Assigned task >>
Going through the data below, please show each line containing the string "onto".

Given data >>
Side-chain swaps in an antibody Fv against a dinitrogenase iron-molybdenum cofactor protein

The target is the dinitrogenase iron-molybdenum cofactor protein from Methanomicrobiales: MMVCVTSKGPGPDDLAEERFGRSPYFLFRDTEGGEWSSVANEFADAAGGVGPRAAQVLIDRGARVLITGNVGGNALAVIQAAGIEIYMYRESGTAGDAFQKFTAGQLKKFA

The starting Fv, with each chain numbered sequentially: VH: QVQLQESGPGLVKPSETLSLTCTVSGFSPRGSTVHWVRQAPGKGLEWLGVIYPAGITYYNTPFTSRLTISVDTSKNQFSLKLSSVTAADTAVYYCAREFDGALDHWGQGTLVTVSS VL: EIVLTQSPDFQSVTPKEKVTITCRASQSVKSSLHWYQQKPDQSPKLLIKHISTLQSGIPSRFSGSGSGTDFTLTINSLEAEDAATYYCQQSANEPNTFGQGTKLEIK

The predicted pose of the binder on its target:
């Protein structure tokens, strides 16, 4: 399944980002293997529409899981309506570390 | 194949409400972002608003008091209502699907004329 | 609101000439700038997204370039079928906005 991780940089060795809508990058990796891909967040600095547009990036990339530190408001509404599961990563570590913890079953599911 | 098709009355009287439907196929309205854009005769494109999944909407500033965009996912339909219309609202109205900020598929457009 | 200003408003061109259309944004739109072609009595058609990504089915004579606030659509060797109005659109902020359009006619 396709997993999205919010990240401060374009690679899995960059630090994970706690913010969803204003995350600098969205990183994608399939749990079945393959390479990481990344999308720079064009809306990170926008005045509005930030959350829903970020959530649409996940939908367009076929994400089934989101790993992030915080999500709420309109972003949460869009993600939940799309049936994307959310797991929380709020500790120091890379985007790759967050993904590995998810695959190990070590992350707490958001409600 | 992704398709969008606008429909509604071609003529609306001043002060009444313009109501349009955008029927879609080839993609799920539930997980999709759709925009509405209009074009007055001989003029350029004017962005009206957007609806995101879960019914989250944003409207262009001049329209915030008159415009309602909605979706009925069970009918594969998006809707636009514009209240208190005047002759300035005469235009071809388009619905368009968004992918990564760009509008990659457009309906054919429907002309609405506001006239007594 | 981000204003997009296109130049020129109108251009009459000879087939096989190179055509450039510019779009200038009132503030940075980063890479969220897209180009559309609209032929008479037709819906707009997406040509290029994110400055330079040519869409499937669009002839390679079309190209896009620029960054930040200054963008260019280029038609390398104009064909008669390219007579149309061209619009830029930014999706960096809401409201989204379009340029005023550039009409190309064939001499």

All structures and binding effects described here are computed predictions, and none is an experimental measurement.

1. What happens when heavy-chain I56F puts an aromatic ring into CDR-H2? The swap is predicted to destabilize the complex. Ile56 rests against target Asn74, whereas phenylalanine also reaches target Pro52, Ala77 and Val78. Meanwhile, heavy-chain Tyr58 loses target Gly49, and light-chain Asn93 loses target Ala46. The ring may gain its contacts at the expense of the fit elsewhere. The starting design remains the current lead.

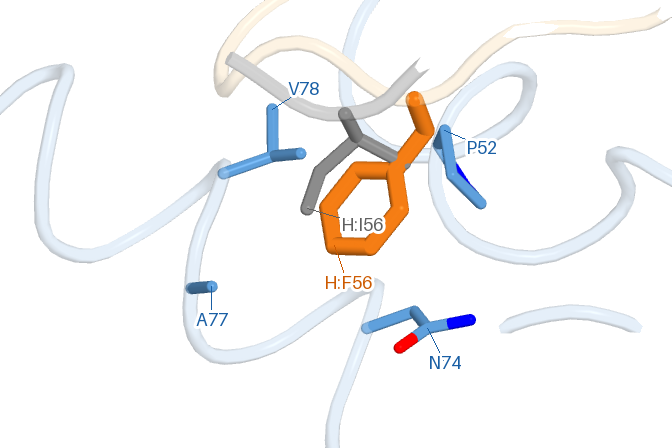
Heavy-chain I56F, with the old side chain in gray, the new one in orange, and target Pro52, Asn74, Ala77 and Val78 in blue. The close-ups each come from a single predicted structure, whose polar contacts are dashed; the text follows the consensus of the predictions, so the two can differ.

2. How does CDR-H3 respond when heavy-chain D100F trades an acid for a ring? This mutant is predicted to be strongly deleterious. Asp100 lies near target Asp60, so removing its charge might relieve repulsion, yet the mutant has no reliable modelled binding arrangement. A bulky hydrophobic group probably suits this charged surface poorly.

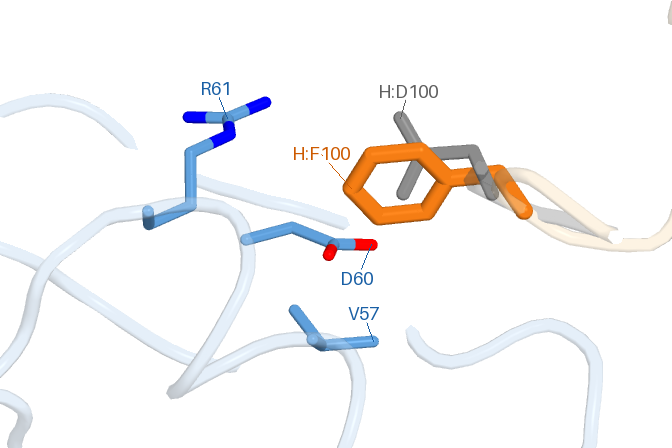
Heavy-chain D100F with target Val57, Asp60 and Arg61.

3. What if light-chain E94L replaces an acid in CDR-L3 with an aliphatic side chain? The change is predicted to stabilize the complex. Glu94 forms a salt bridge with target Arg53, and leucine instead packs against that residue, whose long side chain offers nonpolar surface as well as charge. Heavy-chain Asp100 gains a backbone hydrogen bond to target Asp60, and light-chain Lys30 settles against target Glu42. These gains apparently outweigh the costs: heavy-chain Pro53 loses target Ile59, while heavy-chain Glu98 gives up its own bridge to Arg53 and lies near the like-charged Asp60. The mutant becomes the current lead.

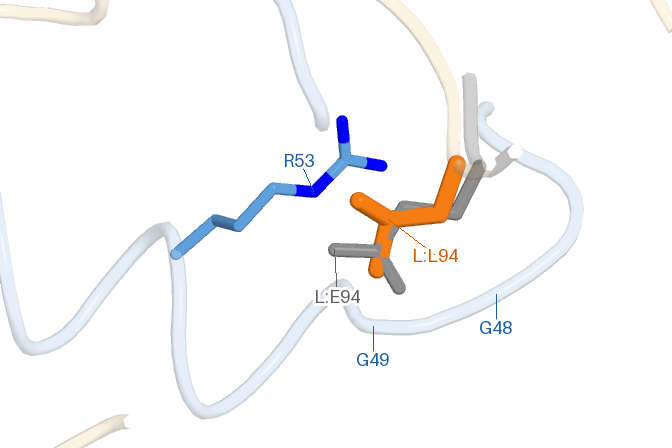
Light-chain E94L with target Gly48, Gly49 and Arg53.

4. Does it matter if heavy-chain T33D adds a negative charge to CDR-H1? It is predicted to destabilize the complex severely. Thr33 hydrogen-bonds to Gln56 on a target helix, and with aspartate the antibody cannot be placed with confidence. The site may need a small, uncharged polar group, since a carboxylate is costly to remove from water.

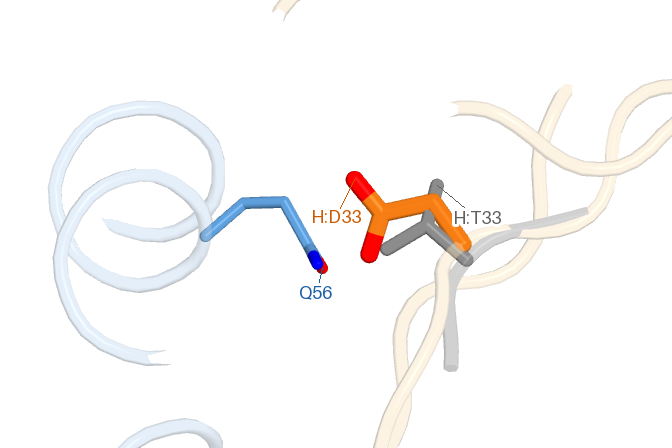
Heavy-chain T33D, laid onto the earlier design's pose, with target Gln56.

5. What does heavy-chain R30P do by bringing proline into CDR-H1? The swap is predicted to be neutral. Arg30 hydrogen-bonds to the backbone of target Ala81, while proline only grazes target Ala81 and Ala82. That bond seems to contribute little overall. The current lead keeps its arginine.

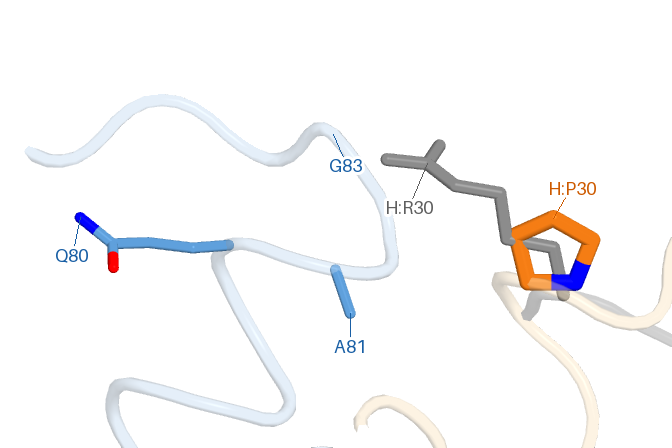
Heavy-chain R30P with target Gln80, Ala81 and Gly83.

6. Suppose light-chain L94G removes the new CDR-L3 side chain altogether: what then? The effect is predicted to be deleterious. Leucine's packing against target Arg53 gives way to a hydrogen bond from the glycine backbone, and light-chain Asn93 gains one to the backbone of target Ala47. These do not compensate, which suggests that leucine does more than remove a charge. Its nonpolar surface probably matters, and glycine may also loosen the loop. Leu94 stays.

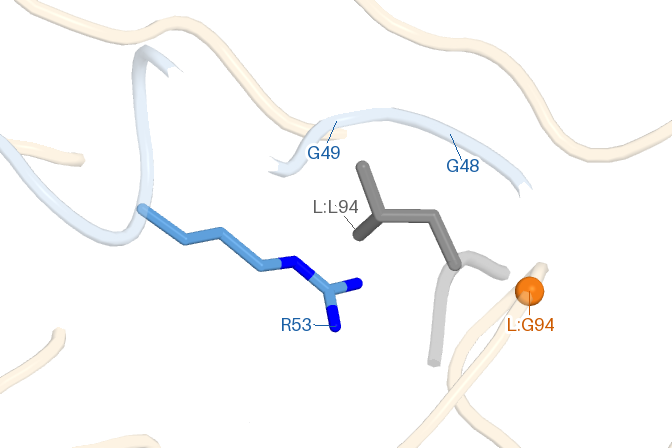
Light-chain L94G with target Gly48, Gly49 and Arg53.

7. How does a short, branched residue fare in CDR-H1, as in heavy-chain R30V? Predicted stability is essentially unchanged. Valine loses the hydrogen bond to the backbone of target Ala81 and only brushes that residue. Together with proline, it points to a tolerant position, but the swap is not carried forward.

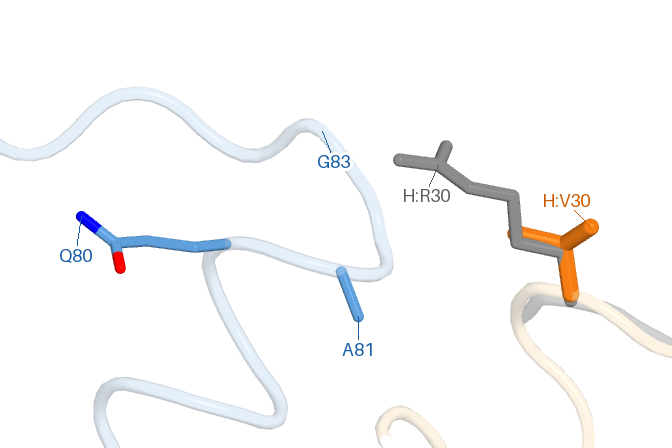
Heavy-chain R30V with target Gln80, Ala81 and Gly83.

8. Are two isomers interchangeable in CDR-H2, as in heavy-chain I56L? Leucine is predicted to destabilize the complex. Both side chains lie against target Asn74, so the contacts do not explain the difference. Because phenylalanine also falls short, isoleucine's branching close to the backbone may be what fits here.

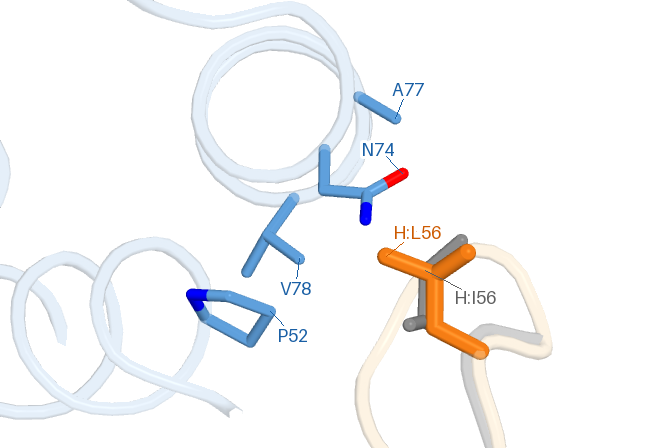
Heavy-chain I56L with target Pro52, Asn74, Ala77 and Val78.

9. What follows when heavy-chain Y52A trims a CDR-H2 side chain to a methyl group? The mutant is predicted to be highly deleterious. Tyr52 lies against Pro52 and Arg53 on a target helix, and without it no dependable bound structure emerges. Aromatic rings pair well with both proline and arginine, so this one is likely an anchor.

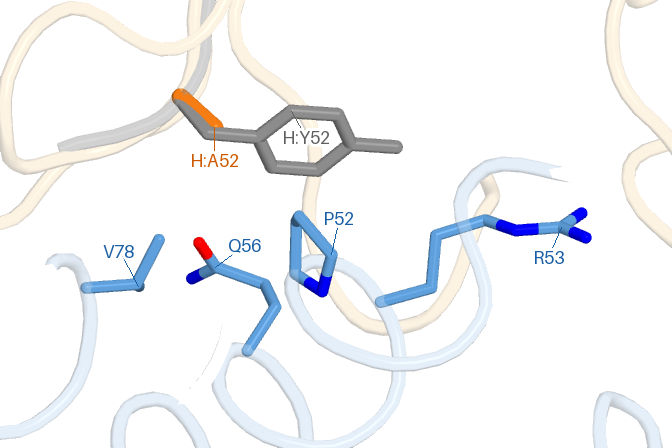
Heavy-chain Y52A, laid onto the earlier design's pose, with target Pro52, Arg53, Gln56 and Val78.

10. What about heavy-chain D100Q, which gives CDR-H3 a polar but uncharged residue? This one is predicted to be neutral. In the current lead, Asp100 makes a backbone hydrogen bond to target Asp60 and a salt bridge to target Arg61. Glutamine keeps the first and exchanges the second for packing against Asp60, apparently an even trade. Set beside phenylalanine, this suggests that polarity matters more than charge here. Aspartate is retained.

Answer to this task >>
Heavy-chain T33D, laid onto the earlier design's pose, with target Gln56.
Heavy-chain Y52A, laid onto the earlier design's pose, with target Pro52, Arg53, Gln56 and Val78.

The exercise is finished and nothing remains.